In some ways, her writing resembles Akutagawa’s. Especially in the way she combines elements of Eastern and Western culture, how she explores another culture as a foreigner, and how she interprets these cultural anomalies through her own lens. Some of the descriptions are reminiscent of “Mandarins” – especially the fascination with trains.

Without a doubt, her writing possesses the intelligence and innate sensitivity of timeless literature. Yoko Tawada is another inevitable comparison, as she too lived in Germany. Suah provides commentary on Goethe’s strictness and exactitude as she employs certain literary disciplines with a master’s touch and she does not seem to borrow too often from her home country’s myths and history. What these stories lack in plot, they make up with psychological tension and insight.

The debt life owes to death is one of her characters’ preoccupations. “Nature maintains equilibrium. Man Grieves.” By blending dialogue, monologue and straight narration, Suah enlivens her extended essays on human mortality in the storyteller’s framework, while also commenting on art and the responsibility of the creator to their own vision, and how exposure compromises that. The final story provides a scenario similar to Perec’s Life, a User’s Manual. Suah’s style is well-suited to endless permutations of detail. As a result, there is also great musicality in the deft translation we are given in English, such as in the subtle word order: “vividly revived,” and “secret creases.”

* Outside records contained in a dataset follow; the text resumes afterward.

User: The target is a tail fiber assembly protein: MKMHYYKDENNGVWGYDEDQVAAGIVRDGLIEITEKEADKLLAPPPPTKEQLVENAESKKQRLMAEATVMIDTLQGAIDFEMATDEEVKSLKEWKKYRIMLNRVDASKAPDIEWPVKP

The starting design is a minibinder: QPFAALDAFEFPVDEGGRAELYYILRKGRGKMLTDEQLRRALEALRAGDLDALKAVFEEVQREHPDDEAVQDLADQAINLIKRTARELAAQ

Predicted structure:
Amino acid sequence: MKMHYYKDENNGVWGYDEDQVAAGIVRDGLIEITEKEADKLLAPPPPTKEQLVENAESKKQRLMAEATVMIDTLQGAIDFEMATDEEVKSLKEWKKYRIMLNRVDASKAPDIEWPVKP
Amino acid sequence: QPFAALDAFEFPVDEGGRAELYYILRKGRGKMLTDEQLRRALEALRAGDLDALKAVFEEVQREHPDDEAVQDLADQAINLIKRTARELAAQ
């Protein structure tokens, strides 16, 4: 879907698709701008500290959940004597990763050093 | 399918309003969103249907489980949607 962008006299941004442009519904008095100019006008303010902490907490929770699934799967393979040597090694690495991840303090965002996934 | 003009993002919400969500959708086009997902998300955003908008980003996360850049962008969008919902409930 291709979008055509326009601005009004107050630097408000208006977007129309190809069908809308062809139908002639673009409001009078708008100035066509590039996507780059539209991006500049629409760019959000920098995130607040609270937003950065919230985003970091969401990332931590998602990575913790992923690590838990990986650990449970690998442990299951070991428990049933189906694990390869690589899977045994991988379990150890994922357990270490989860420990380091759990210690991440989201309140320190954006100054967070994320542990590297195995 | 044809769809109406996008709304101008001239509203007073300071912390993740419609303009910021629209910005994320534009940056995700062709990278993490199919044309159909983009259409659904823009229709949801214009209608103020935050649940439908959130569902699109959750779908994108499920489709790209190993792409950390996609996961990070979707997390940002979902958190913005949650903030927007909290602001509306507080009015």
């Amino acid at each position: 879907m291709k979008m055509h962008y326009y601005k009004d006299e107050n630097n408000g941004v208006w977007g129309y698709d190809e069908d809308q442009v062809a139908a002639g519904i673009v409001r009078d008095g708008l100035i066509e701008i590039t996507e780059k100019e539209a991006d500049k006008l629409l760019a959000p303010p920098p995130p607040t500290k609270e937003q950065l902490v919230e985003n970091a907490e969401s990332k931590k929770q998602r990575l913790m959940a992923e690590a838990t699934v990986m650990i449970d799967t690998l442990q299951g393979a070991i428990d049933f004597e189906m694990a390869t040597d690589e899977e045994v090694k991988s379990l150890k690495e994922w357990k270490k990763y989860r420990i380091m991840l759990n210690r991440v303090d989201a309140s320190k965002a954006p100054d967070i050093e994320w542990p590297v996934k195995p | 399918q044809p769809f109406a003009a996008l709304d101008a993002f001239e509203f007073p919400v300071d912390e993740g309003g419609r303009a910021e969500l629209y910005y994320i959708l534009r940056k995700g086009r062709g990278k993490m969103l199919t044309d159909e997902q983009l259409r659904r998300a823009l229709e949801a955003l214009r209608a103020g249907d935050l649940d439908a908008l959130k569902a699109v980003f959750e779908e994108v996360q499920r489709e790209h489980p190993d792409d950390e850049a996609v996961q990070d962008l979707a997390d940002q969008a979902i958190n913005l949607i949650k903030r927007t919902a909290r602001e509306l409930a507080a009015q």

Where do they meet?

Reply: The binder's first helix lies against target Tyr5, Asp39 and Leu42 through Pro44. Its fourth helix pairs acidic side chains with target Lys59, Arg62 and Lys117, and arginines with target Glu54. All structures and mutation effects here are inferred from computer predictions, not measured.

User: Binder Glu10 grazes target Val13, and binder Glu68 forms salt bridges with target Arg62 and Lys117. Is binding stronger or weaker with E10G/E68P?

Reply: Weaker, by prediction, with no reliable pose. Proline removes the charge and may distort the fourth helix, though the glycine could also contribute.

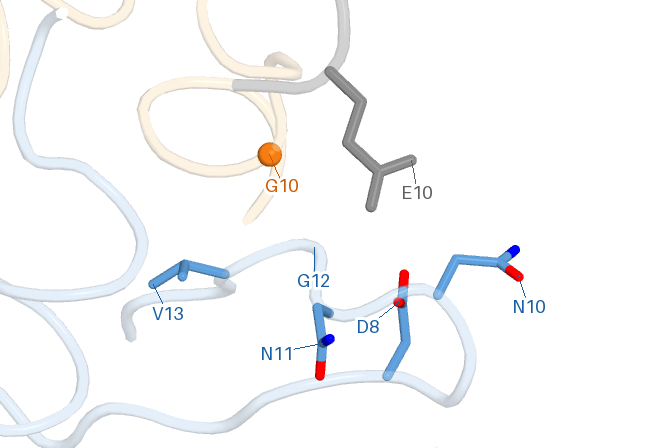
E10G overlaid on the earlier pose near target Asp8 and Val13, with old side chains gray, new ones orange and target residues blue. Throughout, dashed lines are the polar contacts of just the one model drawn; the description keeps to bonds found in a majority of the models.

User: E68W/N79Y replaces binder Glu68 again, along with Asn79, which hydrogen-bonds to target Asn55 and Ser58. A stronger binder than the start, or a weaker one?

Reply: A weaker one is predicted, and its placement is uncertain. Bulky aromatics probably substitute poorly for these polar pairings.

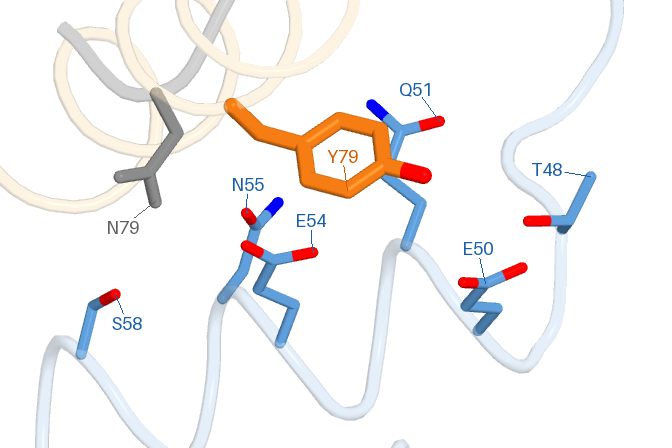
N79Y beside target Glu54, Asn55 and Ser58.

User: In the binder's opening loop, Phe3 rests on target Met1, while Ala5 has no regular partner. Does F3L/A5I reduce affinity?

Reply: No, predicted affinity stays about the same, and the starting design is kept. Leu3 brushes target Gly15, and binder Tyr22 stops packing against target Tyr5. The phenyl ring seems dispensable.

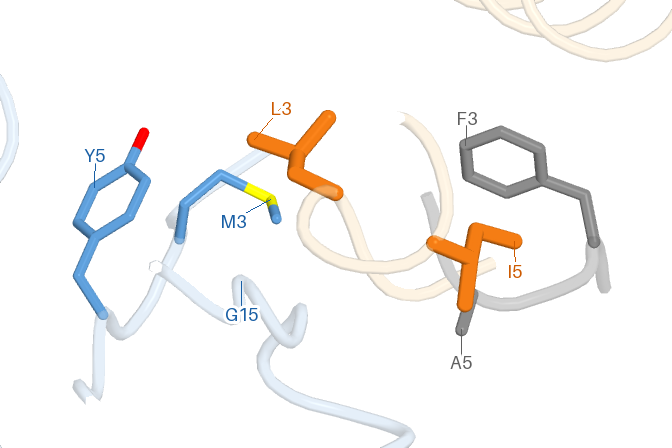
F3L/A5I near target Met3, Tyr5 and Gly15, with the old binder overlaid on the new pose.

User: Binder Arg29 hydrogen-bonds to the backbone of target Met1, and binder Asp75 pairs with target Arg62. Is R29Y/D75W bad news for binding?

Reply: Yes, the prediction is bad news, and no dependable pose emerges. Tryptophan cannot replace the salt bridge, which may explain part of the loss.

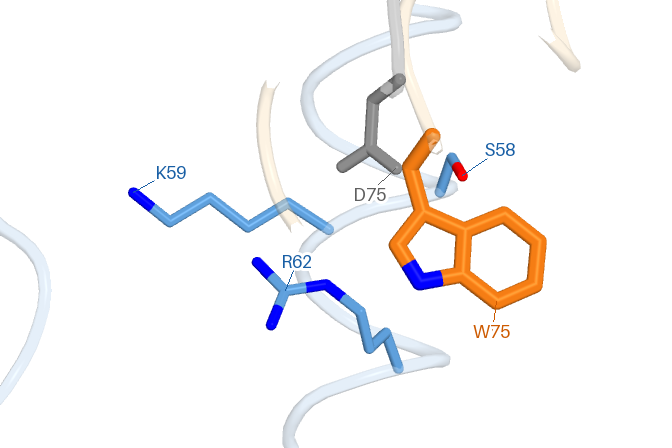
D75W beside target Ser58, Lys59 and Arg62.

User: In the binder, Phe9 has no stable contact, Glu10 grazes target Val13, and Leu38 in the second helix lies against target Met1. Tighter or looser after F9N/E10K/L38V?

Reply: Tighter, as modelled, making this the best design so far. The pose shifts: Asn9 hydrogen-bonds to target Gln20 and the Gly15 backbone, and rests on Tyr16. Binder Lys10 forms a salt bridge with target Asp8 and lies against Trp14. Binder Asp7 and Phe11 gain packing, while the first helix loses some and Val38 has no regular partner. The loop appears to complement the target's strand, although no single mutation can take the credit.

Complex sentences can either be a joy or a pain. In this case, they are Suah’s stock and trade. The display of ruined mentalities in characters shifting through life’s tribulations, lugging around their baggage of uncertainty, and the exploration of human psychic borders, provide an unflinching examination of our bodies and spirits in the cold metaphysical environments we inhabit. Combined with the elegant, ravishing descriptions, and the gorgeous atmosphere, this made for a luscious read. Her Mishima-like control of narration, the contemplation of the writerly life, and the academic versus literary ambitions on display fully qualify Suah as an important figure in world literature. Her literary theory, criticism and analysis, integrated smoothly into her novels and stories, along with the fragmentary hints which compose the tableau of life as we perceive it suggest that she has a deep and heartfelt understanding of human nature. The searing holes left in the tapestry by loss and grief are some of the most striking moments in her fiction.

I look forward to reading every word of this author’s work as it makes its way, inch by inch, into English translation.